Introduction: The term "pachychoroid" (greek pachy- [παχύ] - thick) was first used by Warrow et al. in 2013. It is defined as an abnormal and permanent increase in choroidal thickness ≥ 300 μm, which is caused by dilatation of the choroidal vessels of the Haller's layer, thinning of the Sattler's layer and the choriocapillaris layer.
Methodology: Literary research focused on the current view of pachychoroid spectrum diseases, including clarification of the pathophysiological theories of the formation of "pachychoroid".

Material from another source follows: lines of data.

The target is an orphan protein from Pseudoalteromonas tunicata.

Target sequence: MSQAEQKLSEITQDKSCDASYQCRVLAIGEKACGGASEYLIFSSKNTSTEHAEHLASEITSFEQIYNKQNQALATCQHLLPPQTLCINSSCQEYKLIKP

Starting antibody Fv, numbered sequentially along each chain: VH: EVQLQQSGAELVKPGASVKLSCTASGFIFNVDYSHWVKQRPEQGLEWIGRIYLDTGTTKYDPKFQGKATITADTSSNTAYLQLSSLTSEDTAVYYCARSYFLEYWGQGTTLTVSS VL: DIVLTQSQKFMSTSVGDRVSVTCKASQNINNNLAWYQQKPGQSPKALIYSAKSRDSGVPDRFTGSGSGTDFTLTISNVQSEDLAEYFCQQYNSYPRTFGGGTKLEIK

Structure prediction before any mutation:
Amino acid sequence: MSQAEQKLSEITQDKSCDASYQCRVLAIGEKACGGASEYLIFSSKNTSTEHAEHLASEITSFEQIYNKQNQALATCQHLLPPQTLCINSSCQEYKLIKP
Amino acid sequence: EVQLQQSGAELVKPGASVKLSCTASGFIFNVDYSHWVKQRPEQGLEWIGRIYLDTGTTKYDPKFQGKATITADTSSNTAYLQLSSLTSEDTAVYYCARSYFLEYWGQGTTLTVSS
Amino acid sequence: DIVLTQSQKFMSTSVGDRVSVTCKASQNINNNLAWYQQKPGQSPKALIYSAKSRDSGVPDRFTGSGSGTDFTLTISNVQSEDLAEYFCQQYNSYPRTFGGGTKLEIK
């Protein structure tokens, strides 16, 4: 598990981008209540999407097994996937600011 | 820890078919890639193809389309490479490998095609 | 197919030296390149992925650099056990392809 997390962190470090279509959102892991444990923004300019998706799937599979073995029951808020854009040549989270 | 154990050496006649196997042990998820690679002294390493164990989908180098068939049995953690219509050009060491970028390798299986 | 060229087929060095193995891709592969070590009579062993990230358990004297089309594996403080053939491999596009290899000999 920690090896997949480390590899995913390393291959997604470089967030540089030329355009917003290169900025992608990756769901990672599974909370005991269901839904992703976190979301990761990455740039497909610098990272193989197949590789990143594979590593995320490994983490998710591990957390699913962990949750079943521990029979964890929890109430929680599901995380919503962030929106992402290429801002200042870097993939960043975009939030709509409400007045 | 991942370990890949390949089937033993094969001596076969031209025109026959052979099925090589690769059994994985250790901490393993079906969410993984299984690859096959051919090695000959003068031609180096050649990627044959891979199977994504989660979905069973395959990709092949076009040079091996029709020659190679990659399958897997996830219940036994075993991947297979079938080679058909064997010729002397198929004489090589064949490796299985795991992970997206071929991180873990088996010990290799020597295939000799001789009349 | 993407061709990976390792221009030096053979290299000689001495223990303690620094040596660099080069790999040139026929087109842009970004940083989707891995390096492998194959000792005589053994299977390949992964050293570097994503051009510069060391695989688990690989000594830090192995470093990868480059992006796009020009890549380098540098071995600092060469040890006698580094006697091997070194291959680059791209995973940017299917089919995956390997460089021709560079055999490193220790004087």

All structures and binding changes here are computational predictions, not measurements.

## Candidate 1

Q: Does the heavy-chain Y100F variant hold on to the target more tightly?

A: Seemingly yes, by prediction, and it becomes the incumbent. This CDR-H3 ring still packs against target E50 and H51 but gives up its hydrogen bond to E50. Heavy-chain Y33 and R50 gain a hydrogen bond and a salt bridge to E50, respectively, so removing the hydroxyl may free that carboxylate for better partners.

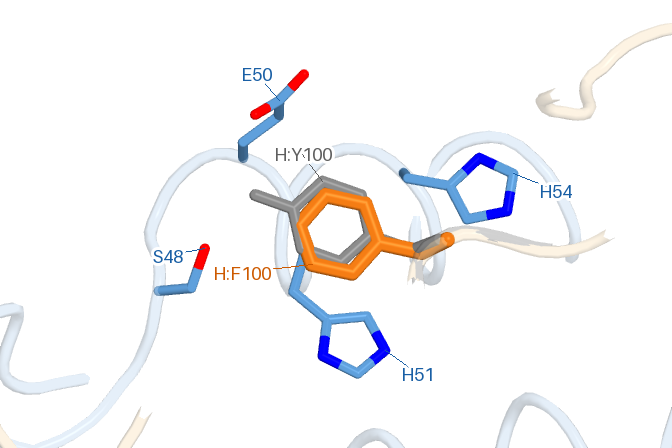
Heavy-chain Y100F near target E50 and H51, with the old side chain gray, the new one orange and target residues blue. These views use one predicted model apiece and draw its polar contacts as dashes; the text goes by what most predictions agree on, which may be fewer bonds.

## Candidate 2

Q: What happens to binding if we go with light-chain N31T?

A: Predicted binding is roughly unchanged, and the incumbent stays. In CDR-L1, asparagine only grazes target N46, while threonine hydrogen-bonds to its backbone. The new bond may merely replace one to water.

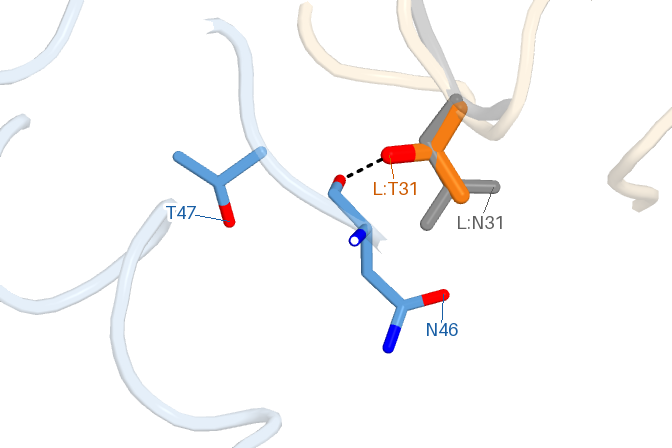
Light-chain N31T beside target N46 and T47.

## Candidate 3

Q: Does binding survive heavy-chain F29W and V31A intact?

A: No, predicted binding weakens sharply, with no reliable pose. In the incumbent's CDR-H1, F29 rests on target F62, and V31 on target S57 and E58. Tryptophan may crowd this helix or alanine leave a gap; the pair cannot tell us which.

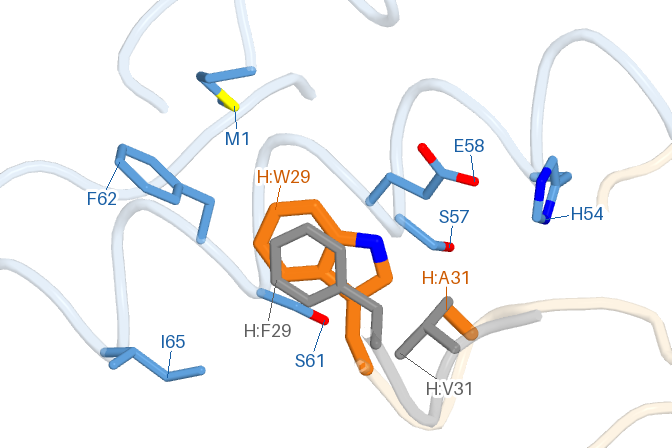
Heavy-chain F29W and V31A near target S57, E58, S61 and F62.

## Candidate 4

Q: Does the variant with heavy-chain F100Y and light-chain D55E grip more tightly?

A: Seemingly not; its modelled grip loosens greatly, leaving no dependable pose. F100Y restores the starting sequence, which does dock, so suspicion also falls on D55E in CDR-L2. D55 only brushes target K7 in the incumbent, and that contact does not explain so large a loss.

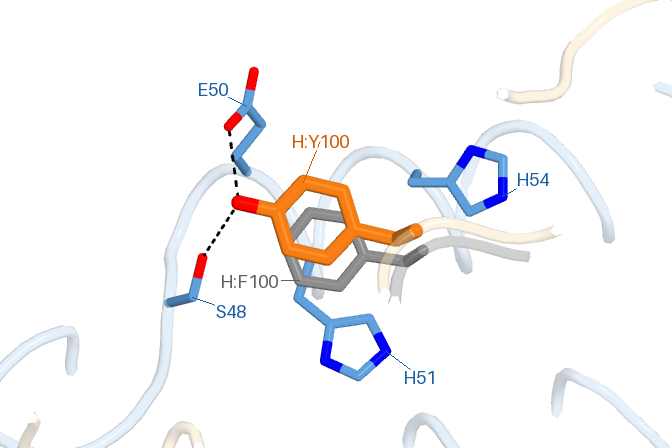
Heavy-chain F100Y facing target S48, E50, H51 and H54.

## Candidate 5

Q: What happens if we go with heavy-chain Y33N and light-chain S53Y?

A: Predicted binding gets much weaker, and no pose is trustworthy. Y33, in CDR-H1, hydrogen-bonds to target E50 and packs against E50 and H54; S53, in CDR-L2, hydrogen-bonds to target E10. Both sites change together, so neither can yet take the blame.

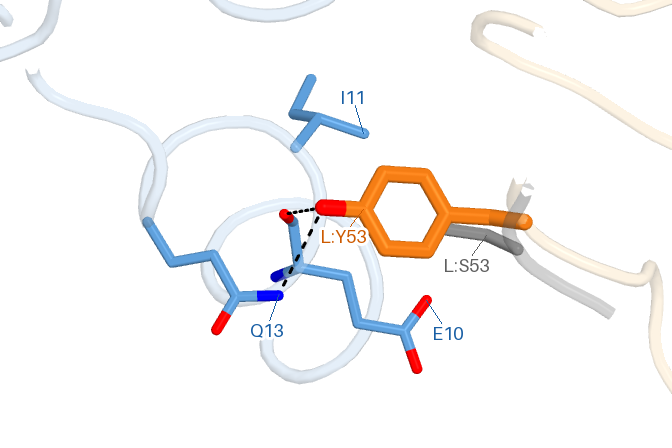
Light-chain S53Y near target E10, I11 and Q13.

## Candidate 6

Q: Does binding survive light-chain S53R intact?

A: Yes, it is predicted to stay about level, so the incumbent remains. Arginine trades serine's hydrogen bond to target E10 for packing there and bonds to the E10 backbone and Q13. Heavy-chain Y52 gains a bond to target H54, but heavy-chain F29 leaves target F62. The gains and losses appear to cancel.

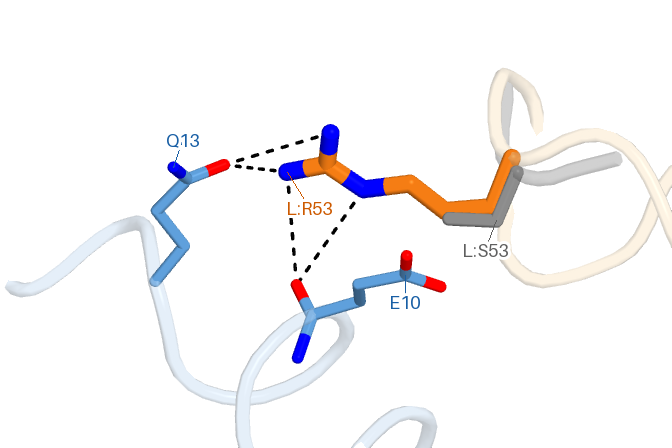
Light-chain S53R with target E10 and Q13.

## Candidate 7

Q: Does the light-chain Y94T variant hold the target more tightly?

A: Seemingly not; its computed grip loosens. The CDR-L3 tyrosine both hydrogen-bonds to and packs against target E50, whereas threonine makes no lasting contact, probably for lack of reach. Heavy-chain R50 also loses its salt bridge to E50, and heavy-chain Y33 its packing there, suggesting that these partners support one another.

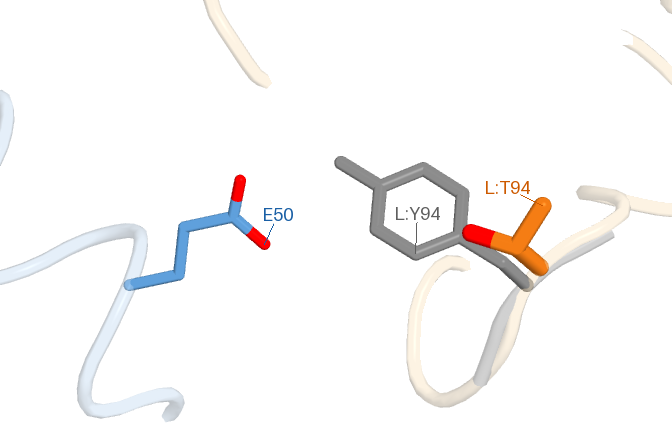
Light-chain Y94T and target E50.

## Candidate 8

Results: It is assumed that “pachychoroid” disease has an autosomal dominant type of heredity. Depending on the further activity of various exogenous and/or endogenous factors, pachychoroid diseases may appear. According to the current knowledge, the spectrum of pachychoroid disease covers six clinical entities: pachychoroid pigment epitheliopathy, central serous chorioretinopathy, pachychoroid neovasculopathy, polypoid choroidal vasculopathy, focal choroidal excavation and peripapillary pachychoroid syndrome. In this study, we describe the clinical symptoms and objective findings of focal choroidal excavation and peripapillary pachychoroid syndrome. The current pathophysiological theory of pachychoroid diseases is based on impaired venous outflow from the choroid ("venous overload choroidopathy") and thickening of the sclera in the eyes of affected patients.
Conclusion: Pachychoroid diseases should be included in the differential diagnosis of characteristic features observed during multimodal imaging analysis of choroidal changes.